I'm high as fuck and crying at House. It's the episode where some dude with brain cancer walks again into the arms of his wife. So. Damn. Cheesy. But also, enough to make me cry.
Goddamned emotions. I totally forgot I have a counseling appointment tomorrow. Fail. During that partying binge I kind of forgot that a few weeks ago I was diagnosed as being potentially bi-polar. Apparently, I show signs of cycling, and mania, with occasional depression. Sweet. Whatever, I kind of knew it? I dunno.
I just got side-tracked looking up recipes for bacon mozzarella sandwiches. I made chicken pot pie soup tonight. It was delicious! I have left overs for the rest of the week.
So yeah, counseling tomorrow morning.

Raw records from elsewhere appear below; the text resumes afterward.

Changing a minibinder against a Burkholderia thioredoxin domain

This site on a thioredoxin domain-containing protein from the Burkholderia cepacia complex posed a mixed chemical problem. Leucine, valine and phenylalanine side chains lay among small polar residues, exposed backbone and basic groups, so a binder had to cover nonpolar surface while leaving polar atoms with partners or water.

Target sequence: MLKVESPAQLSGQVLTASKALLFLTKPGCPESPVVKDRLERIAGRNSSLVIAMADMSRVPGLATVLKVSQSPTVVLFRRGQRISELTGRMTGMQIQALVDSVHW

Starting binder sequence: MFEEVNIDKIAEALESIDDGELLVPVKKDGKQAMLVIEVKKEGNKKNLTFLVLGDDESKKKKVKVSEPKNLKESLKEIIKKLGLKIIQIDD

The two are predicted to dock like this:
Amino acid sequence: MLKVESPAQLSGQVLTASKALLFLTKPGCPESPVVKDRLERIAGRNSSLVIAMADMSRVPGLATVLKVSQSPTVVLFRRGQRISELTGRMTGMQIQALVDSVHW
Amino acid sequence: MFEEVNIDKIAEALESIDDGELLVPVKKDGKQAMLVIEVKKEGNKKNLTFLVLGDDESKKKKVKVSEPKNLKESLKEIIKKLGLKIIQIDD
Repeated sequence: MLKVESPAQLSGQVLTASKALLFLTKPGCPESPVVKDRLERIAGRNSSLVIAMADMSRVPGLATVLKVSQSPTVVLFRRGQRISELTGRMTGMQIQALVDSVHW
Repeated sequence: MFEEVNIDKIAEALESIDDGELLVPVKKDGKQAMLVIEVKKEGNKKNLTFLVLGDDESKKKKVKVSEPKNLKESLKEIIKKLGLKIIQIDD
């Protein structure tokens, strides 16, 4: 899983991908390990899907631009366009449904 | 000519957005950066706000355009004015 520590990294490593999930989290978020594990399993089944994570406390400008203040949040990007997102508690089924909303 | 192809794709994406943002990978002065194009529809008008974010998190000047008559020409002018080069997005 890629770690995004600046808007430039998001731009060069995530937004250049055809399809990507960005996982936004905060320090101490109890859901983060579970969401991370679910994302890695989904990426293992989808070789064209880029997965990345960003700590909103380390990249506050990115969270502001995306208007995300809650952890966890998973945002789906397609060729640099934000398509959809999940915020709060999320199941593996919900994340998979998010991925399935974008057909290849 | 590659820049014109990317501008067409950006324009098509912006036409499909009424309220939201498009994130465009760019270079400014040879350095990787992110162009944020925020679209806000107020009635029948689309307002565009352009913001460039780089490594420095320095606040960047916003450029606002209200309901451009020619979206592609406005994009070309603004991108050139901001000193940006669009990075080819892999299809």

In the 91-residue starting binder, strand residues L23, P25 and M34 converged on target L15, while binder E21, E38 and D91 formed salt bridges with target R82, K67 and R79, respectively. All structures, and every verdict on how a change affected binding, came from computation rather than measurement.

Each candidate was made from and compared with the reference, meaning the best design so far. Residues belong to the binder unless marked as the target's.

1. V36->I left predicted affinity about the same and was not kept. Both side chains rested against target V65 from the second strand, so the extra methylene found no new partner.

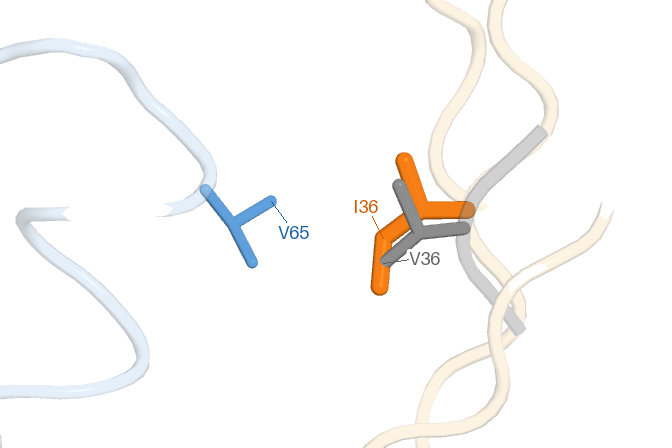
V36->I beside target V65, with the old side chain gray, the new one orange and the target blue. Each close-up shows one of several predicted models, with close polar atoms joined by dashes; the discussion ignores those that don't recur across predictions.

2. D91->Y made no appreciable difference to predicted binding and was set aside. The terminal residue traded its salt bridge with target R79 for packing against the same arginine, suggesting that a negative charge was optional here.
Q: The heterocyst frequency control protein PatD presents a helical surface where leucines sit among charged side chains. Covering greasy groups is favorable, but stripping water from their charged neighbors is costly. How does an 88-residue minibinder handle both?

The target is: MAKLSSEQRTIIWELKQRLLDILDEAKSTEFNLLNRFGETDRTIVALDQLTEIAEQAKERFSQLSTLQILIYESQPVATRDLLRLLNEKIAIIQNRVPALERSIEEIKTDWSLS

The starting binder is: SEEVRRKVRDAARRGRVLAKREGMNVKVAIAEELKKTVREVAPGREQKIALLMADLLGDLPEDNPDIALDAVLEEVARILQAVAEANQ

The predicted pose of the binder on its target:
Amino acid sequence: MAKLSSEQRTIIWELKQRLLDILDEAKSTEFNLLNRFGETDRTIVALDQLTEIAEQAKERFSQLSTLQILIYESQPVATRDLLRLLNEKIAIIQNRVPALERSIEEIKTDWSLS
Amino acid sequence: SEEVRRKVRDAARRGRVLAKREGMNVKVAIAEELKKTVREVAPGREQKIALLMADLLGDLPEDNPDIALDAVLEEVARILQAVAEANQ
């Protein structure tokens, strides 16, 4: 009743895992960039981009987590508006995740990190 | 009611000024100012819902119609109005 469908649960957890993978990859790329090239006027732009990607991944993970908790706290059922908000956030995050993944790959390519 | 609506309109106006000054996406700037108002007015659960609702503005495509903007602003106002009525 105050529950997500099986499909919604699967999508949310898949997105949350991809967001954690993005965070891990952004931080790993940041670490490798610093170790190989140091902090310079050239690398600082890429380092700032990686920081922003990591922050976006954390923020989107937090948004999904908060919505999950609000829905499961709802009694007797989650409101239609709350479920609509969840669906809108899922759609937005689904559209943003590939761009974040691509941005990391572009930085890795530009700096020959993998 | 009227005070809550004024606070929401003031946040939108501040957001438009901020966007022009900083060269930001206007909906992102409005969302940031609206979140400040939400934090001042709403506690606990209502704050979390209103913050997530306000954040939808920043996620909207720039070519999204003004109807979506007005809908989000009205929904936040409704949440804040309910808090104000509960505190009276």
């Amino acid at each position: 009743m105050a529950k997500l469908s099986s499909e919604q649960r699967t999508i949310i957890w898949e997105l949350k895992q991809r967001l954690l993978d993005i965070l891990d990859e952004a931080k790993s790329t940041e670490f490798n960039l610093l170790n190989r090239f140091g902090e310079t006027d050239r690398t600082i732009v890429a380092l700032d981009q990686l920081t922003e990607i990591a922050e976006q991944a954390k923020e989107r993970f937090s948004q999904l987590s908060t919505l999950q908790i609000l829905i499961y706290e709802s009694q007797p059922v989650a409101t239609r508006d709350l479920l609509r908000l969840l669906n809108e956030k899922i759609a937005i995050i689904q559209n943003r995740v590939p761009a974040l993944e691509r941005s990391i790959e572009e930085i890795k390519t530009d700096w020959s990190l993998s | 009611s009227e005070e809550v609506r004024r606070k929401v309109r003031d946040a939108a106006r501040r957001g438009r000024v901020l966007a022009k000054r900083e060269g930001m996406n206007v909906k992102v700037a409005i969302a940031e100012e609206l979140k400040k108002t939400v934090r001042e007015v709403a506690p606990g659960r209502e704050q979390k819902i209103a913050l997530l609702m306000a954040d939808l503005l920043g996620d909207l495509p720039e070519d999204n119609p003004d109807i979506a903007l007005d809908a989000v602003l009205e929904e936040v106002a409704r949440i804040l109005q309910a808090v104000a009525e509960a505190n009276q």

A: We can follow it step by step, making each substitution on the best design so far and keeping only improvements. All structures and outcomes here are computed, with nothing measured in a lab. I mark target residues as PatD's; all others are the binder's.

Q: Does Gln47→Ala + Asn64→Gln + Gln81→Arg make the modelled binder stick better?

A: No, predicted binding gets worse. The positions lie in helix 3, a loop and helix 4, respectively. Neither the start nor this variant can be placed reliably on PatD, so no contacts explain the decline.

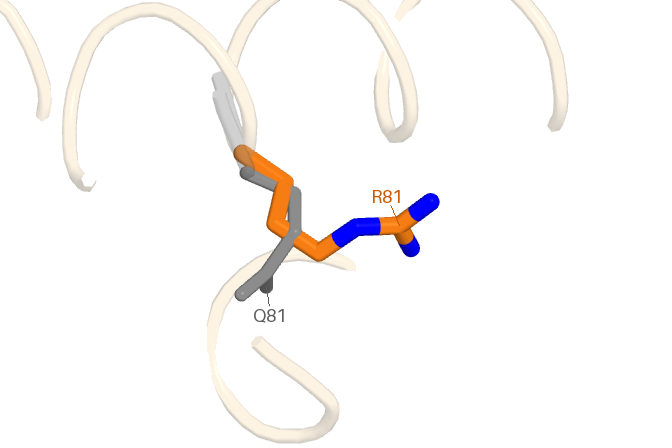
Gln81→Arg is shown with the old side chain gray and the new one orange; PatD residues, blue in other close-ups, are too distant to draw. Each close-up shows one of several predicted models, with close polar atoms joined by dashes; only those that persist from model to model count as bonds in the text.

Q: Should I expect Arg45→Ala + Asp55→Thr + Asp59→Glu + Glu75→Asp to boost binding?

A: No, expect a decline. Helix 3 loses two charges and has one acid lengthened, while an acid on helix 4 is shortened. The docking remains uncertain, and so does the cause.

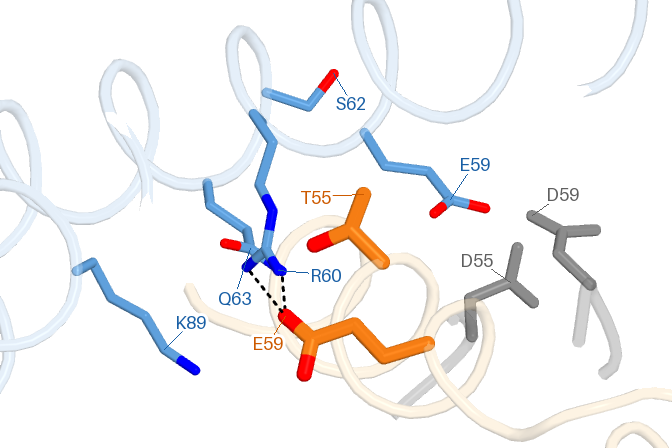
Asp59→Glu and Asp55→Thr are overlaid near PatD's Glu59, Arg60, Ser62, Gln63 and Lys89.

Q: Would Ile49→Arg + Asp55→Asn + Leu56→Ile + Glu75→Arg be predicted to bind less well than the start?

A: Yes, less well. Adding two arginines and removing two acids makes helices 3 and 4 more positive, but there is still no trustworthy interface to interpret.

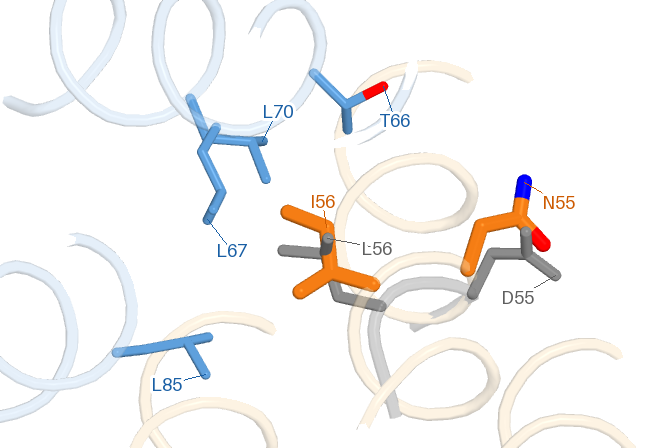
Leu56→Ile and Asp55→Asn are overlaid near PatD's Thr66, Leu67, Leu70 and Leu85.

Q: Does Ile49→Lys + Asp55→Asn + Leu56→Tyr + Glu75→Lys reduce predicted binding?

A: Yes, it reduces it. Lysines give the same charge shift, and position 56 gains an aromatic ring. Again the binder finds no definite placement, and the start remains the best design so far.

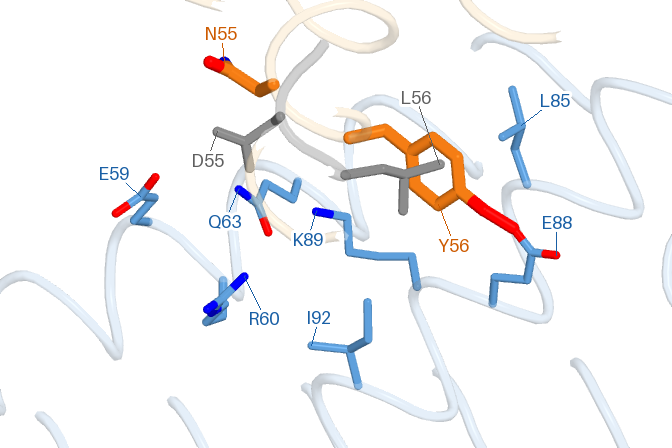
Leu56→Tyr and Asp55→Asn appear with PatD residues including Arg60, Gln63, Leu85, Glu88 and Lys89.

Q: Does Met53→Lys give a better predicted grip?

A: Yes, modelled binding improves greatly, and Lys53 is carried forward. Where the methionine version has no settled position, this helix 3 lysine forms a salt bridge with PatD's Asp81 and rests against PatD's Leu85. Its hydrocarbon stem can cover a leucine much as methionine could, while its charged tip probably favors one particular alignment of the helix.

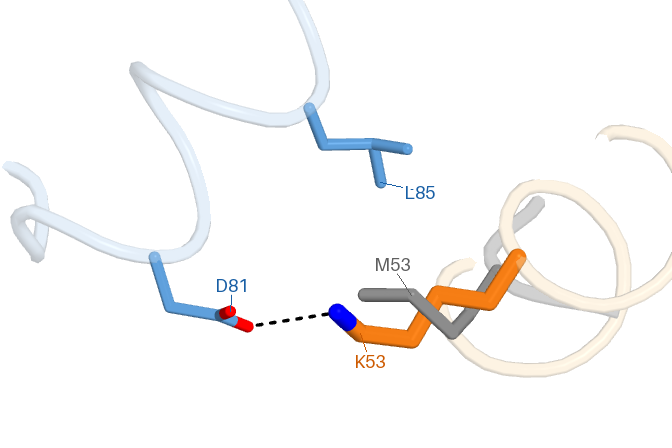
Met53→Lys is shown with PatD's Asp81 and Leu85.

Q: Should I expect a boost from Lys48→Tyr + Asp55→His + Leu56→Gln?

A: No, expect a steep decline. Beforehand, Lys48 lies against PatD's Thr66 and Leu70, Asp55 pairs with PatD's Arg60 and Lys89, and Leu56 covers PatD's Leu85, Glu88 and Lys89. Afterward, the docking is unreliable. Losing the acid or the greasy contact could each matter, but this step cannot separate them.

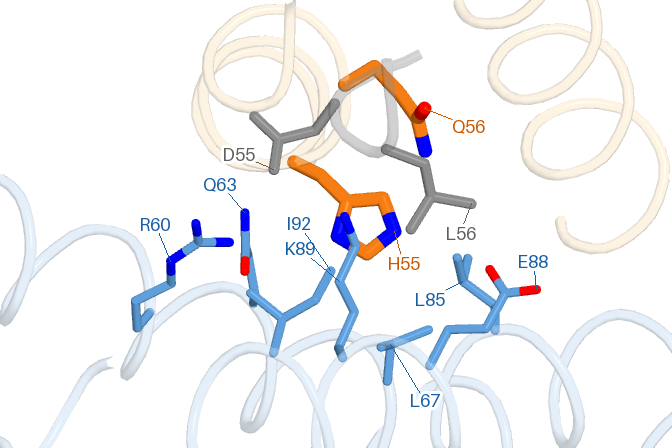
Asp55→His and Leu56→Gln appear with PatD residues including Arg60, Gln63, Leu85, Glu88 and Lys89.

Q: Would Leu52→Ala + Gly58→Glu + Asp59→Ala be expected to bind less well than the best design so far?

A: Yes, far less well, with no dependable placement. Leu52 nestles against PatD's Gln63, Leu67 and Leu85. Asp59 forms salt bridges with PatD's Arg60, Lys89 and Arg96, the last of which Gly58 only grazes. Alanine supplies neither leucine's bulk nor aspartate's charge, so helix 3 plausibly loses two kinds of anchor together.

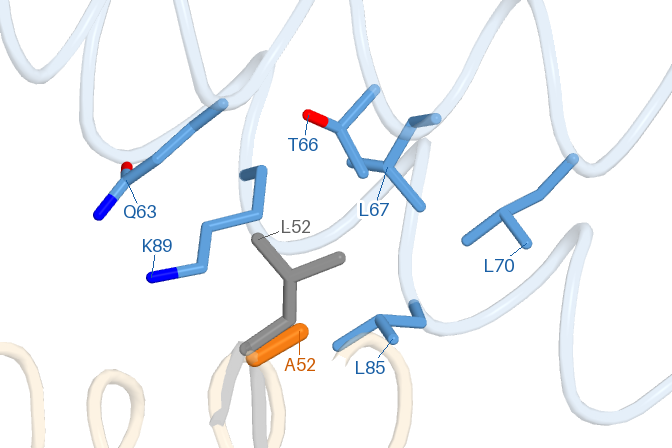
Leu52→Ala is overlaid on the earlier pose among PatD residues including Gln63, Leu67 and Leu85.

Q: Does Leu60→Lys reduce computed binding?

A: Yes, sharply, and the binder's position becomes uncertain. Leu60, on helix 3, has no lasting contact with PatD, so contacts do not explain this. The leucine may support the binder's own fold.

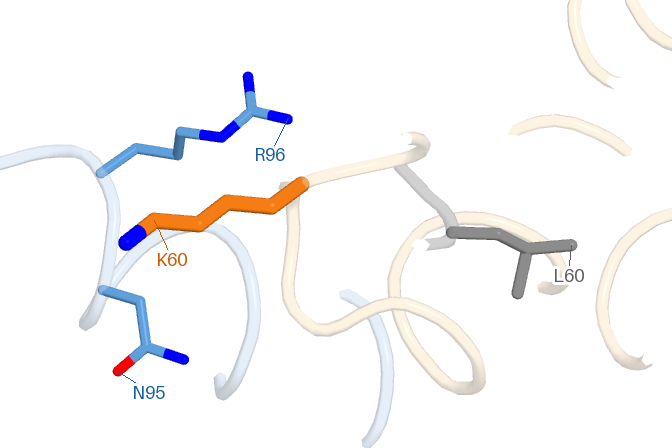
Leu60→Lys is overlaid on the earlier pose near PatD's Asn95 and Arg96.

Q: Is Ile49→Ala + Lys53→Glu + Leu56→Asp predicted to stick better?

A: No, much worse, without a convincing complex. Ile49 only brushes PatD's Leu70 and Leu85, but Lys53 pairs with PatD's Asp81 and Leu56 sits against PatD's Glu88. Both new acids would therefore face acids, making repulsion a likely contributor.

I guess we'll just talk about how I feel about my potential diagnosis; but what is there to say? I'm scared, I hope that all these medications don't screw up things with my friends again, but I'm really optimistic, so I'm just trying to stick with that.
I've decided I'm going to cut back a little on pot in 2009. I want to buy a Nikon D40, and if I cut down on weed I can get one in a few months.
I MISS MY FRIENDS. FUCK TUNISIA AND SINGAPORE. I haven't really moved off my couch today. Although, I did trek through the snow to Shaw's for groceries. I had no choice, I would have died of starvation. I wanna make bacon right now for some reason? fail. I'm enjoying being lazy and relaxing though, and catching up on my TV.
I want to watch a really good movie that will give me a good cry. Any suggestions?
I forgot anything else I was going to add to this. Oh well. Peace.